> Entries provided
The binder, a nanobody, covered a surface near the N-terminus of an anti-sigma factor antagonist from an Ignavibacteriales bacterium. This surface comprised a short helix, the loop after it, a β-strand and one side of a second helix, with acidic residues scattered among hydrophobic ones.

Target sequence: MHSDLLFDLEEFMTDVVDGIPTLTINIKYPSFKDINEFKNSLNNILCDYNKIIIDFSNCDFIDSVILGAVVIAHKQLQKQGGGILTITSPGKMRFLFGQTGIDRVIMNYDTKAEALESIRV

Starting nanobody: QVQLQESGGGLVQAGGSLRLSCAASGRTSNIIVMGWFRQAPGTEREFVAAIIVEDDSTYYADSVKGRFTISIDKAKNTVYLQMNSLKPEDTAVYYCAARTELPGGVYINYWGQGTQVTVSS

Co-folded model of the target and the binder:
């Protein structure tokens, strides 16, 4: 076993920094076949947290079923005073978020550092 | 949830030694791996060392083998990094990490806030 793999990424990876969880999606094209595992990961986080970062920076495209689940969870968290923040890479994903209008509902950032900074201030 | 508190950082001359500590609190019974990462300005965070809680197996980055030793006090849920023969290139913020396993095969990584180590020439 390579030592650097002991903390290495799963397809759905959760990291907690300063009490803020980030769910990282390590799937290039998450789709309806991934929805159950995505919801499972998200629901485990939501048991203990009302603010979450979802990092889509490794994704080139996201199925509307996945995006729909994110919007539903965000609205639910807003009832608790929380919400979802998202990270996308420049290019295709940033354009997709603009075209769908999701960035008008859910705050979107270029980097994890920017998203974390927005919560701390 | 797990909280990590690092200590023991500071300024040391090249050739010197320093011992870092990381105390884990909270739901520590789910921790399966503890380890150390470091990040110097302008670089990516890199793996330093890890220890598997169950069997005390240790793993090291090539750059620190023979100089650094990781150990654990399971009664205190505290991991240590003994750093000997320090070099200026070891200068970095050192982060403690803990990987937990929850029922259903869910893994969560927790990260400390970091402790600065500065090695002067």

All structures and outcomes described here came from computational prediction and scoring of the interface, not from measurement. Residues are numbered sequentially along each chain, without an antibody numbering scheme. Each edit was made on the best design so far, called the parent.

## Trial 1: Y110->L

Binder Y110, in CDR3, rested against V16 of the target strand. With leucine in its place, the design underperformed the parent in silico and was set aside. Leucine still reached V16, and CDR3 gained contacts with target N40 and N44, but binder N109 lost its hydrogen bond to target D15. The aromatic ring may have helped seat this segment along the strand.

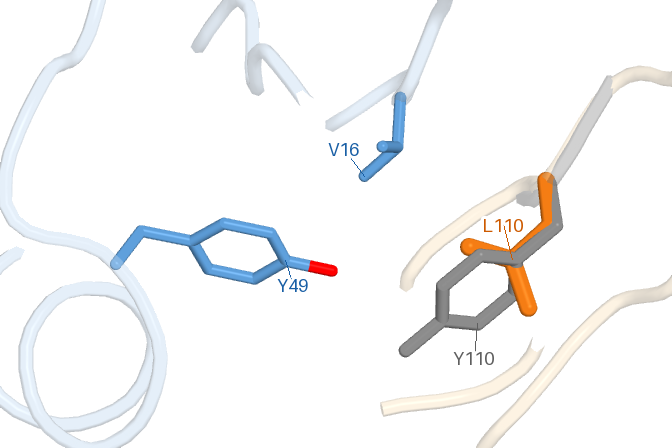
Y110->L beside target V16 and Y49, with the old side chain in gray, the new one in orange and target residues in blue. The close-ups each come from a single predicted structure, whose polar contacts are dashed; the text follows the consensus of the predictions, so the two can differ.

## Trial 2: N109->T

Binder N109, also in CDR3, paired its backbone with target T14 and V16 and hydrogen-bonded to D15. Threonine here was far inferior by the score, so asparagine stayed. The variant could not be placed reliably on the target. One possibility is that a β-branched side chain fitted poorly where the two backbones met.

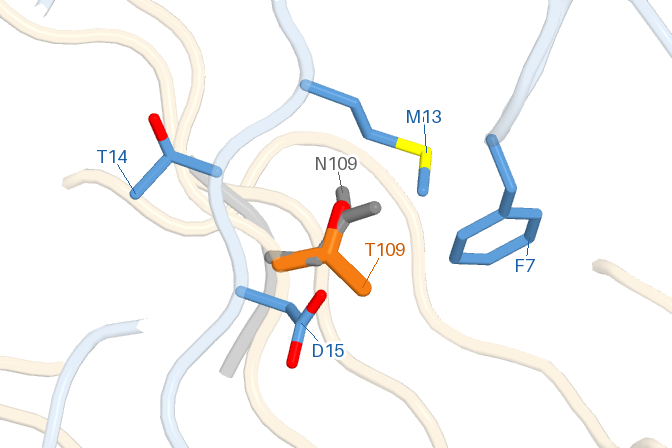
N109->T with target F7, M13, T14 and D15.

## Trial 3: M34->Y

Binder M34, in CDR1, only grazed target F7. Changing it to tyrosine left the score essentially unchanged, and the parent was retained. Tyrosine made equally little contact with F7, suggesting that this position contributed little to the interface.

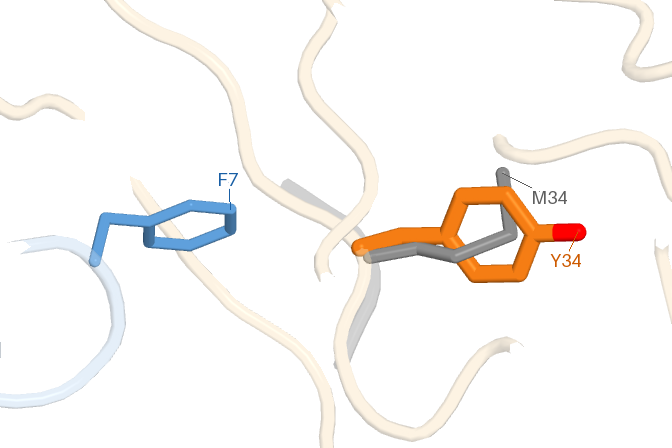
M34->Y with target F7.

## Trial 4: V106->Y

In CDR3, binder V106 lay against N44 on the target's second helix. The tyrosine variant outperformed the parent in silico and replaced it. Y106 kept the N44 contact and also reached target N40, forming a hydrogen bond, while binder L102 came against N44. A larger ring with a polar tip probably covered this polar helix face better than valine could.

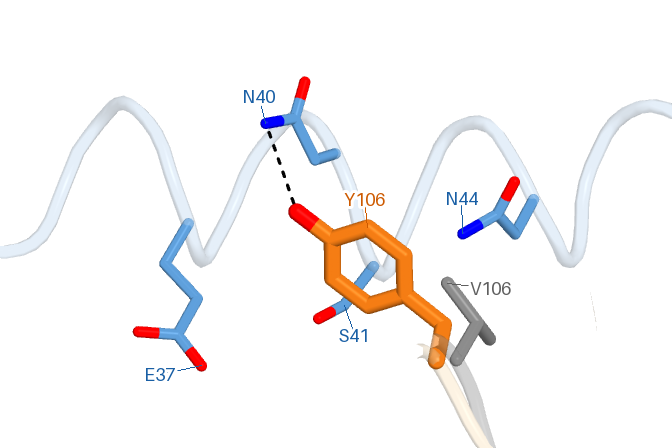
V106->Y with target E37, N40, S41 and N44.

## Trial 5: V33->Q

> Exercise description
Both the first line of the data above and the line with "structure tokens, strides" must be included; please return exactly those lines and the ones between them.

> Completed exercise
The binder, a nanobody, covered a surface near the N-terminus of an anti-sigma factor antagonist from an Ignavibacteriales bacterium. This surface comprised a short helix, the loop after it, a β-strand and one side of a second helix, with acidic residues scattered among hydrophobic ones.

Target sequence: MHSDLLFDLEEFMTDVVDGIPTLTINIKYPSFKDINEFKNSLNNILCDYNKIIIDFSNCDFIDSVILGAVVIAHKQLQKQGGGILTITSPGKMRFLFGQTGIDRVIMNYDTKAEALESIRV

Starting nanobody: QVQLQESGGGLVQAGGSLRLSCAASGRTSNIIVMGWFRQAPGTEREFVAAIIVEDDSTYYADSVKGRFTISIDKAKNTVYLQMNSLKPEDTAVYYCAARTELPGGVYINYWGQGTQVTVSS

Co-folded model of the target and the binder:
């Protein structure tokens, strides 16, 4: 076993920094076949947290079923005073978020550092 | 949830030694791996060392083998990094990490806030 793999990424990876969880999606094209595992990961986080970062920076495209689940969870968290923040890479994903209008509902950032900074201030 | 508190950082001359500590609190019974990462300005965070809680197996980055030793006090849920023969290139913020396993095969990584180590020439 390579030592650097002991903390290495799963397809759905959760990291907690300063009490803020980030769910990282390590799937290039998450789709309806991934929805159950995505919801499972998200629901485990939501048991203990009302603010979450979802990092889509490794994704080139996201199925509307996945995006729909994110919007539903965000609205639910807003009832608790929380919400979802998202990270996308420049290019295709940033354009997709603009075209769908999701960035008008859910705050979107270029980097994890920017998203974390927005919560701390 | 797990909280990590690092200590023991500071300024040391090249050739010197320093011992870092990381105390884990909270739901520590789910921790399966503890380890150390470091990040110097302008670089990516890199793996330093890890220890598997169950069997005390240790793993090291090539750059620190023979100089650094990781150990654990399971009664205190505290991991240590003994750093000997320090070099200026070891200068970095050192982060403690803990990987937990929850029922259903869910893994969560927790990260400390970091402790600065500065090695002067």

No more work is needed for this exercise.